• [Data records]:
◆ ◆ ◆ ◆ ◆

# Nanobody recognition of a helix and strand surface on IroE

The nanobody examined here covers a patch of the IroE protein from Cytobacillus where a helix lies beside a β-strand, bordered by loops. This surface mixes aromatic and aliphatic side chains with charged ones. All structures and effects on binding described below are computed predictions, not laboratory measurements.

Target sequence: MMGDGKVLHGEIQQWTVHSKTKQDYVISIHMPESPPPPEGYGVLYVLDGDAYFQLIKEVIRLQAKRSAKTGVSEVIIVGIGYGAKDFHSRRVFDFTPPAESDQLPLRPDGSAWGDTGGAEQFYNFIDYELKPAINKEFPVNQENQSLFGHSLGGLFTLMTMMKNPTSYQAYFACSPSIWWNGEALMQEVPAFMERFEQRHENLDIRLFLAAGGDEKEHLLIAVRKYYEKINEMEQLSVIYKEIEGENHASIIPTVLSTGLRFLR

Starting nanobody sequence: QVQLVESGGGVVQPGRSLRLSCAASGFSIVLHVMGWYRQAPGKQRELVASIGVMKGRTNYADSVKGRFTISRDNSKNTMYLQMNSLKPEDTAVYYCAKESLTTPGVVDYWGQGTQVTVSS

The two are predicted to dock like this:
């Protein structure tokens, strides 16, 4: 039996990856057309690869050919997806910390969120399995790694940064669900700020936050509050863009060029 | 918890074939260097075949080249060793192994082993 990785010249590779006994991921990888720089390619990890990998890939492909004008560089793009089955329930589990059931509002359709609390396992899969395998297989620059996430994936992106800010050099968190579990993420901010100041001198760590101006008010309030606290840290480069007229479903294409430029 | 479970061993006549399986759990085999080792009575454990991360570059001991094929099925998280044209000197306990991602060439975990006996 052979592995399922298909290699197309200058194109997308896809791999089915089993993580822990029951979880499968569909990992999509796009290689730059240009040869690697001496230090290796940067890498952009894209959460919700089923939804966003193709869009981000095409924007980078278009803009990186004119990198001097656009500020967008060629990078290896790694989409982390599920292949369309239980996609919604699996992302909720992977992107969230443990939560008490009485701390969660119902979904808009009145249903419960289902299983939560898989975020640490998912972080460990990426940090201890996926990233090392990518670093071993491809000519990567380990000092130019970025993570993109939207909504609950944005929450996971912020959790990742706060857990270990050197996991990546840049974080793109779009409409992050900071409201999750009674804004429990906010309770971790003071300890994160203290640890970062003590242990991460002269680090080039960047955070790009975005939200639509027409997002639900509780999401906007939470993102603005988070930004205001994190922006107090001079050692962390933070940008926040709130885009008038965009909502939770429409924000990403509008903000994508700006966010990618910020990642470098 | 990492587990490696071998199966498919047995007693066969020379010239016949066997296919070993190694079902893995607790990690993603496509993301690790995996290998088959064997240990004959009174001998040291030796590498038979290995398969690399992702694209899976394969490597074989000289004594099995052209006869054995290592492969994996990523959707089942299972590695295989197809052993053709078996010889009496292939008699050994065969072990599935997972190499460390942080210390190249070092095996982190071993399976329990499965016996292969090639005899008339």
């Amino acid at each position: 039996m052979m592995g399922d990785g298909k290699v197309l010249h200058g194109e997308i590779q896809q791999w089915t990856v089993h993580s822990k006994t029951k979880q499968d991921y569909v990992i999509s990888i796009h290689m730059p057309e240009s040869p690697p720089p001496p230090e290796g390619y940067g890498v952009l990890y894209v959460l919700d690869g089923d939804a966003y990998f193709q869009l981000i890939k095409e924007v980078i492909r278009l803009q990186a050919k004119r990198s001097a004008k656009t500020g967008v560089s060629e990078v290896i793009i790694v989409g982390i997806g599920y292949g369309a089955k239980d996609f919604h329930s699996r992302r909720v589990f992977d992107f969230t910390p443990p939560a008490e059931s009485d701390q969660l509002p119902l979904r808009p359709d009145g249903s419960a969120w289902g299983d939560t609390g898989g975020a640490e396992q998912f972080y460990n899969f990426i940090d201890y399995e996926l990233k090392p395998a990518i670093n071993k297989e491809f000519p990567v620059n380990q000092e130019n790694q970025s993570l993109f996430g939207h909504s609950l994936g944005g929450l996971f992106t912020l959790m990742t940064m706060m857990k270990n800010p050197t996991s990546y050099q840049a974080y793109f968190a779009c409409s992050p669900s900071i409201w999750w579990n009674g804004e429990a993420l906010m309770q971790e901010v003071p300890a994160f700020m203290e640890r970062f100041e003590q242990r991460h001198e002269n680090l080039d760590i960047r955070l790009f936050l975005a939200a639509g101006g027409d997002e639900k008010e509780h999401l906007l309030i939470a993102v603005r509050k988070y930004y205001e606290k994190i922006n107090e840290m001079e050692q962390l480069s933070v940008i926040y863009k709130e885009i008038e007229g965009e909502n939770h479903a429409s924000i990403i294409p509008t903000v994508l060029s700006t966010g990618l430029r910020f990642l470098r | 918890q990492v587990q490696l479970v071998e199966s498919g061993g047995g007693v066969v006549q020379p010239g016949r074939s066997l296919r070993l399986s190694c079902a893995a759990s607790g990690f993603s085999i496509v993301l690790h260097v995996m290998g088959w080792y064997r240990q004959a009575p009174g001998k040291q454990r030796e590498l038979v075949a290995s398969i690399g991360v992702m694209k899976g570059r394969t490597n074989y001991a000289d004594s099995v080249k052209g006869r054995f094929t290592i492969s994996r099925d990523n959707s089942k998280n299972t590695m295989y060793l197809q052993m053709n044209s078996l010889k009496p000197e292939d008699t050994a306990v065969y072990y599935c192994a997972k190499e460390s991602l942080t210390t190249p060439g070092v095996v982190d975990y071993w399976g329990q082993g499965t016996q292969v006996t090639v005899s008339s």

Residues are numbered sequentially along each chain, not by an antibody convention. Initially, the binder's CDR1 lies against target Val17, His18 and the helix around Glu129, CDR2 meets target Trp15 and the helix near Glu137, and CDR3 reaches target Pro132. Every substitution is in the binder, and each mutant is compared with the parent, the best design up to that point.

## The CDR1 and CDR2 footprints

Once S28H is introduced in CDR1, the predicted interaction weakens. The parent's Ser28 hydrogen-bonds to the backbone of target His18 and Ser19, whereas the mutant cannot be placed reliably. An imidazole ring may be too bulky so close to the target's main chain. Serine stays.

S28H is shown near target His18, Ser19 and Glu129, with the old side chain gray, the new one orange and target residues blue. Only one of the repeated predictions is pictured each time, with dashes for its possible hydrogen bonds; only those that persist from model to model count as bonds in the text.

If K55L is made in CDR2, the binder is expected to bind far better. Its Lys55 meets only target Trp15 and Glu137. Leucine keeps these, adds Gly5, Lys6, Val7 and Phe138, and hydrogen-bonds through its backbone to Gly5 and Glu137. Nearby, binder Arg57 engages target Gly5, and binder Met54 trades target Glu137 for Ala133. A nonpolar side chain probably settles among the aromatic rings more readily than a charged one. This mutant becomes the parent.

◆ ◆ ◆ ◆ ◆

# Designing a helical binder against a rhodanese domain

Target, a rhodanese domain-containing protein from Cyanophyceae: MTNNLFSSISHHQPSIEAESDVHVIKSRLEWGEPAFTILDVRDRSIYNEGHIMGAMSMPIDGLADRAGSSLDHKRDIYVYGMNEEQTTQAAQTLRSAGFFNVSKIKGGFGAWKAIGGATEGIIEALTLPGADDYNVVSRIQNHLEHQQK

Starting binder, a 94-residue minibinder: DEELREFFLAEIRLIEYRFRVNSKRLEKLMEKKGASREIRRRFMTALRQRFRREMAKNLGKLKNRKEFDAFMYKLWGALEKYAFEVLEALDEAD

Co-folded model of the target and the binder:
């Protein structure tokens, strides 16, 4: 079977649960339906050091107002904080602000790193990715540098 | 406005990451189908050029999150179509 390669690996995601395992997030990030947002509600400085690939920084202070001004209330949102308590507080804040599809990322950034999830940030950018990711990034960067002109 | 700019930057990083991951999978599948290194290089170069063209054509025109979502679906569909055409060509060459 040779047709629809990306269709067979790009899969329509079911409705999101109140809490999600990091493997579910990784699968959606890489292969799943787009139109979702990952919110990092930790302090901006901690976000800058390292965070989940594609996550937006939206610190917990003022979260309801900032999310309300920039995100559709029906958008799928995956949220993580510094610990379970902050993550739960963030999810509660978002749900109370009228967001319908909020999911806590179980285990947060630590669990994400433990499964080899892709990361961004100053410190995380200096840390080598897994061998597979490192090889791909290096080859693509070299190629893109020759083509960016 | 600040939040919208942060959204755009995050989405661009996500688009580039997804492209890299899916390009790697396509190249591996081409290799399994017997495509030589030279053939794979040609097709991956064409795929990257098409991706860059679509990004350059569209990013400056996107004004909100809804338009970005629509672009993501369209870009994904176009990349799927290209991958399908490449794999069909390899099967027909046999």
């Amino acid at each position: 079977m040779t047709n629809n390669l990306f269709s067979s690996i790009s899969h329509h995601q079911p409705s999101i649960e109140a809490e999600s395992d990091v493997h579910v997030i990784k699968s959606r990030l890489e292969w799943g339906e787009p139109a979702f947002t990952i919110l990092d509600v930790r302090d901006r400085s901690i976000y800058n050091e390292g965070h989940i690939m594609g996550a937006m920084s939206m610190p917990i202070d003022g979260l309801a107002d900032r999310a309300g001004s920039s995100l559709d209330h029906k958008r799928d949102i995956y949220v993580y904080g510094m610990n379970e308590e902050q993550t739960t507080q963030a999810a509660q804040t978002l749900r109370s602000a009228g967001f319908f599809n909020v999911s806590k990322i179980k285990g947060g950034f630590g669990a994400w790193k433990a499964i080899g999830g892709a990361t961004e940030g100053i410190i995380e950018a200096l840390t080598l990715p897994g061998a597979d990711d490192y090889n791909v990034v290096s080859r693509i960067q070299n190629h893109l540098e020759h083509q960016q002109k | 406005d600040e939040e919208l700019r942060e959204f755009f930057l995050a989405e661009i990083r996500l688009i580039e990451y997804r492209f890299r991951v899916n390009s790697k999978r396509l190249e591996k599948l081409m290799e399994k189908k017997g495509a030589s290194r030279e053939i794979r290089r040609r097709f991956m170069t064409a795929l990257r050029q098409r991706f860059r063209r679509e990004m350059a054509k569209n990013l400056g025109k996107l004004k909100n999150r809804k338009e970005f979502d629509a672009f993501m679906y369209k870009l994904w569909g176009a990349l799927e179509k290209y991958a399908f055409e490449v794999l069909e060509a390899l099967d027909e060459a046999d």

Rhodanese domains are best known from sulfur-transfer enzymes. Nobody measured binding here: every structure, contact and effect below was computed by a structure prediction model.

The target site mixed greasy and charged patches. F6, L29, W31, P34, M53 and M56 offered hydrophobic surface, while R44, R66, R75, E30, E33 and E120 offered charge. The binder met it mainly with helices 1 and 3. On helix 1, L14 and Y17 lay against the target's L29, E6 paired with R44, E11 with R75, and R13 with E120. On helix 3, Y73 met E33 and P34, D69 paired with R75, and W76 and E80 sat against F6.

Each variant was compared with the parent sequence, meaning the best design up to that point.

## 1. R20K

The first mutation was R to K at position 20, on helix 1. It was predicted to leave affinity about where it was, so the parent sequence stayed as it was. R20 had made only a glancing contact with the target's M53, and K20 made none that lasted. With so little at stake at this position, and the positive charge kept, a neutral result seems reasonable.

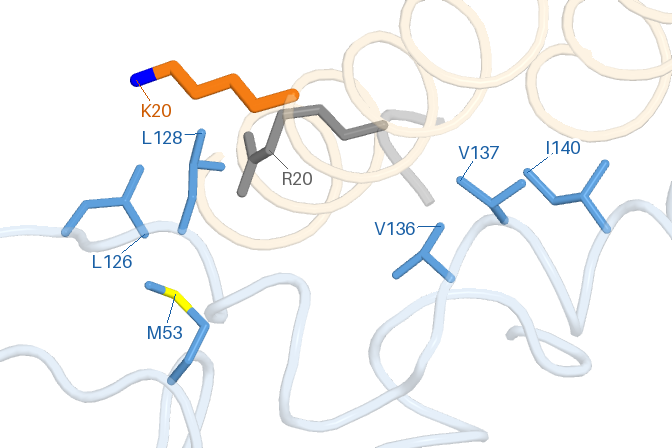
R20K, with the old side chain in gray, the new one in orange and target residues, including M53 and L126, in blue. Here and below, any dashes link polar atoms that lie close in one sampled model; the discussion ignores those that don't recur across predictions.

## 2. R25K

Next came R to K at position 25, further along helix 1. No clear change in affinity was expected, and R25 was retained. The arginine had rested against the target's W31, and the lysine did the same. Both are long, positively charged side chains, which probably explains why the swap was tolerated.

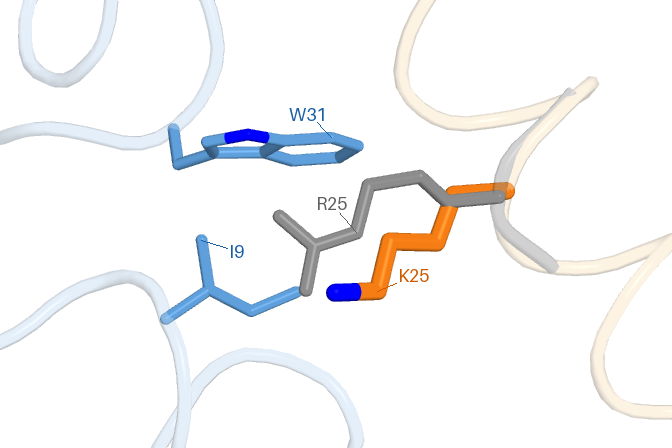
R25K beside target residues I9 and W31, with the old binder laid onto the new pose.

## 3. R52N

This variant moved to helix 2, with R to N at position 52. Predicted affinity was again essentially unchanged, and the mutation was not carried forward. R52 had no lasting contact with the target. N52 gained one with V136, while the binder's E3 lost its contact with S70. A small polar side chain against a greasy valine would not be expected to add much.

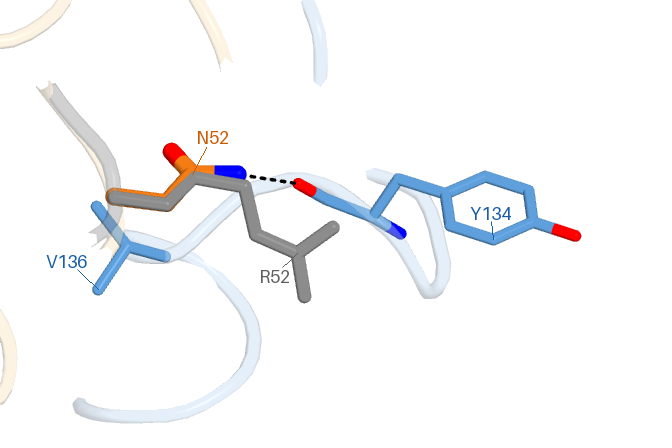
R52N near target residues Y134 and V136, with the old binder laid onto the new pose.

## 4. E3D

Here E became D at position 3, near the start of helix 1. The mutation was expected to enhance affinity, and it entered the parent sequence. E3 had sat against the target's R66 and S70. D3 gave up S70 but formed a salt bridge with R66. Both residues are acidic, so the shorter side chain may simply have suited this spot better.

◆ ◆ ◆ ◆ ◆

• [Exercise requirements]: Your task is to transcribe, with no changes, only the lines of the listing above that lie between the line holding "# Nanobody recognition" and the line holding "The two are", inclusive.

• [Exercise solution]:
# Nanobody recognition of a helix and strand surface on IroE

The nanobody examined here covers a patch of the IroE protein from Cytobacillus where a helix lies beside a β-strand, bordered by loops. This surface mixes aromatic and aliphatic side chains with charged ones. All structures and effects on binding described below are computed predictions, not laboratory measurements.

Target sequence: MMGDGKVLHGEIQQWTVHSKTKQDYVISIHMPESPPPPEGYGVLYVLDGDAYFQLIKEVIRLQAKRSAKTGVSEVIIVGIGYGAKDFHSRRVFDFTPPAESDQLPLRPDGSAWGDTGGAEQFYNFIDYELKPAINKEFPVNQENQSLFGHSLGGLFTLMTMMKNPTSYQAYFACSPSIWWNGEALMQEVPAFMERFEQRHENLDIRLFLAAGGDEKEHLLIAVRKYYEKINEMEQLSVIYKEIEGENHASIIPTVLSTGLRFLR

Starting nanobody sequence: QVQLVESGGGVVQPGRSLRLSCAASGFSIVLHVMGWYRQAPGKQRELVASIGVMKGRTNYADSVKGRFTISRDNSKNTMYLQMNSLKPEDTAVYYCAKESLTTPGVVDYWGQGTQVTVSS

The two are predicted to dock like this:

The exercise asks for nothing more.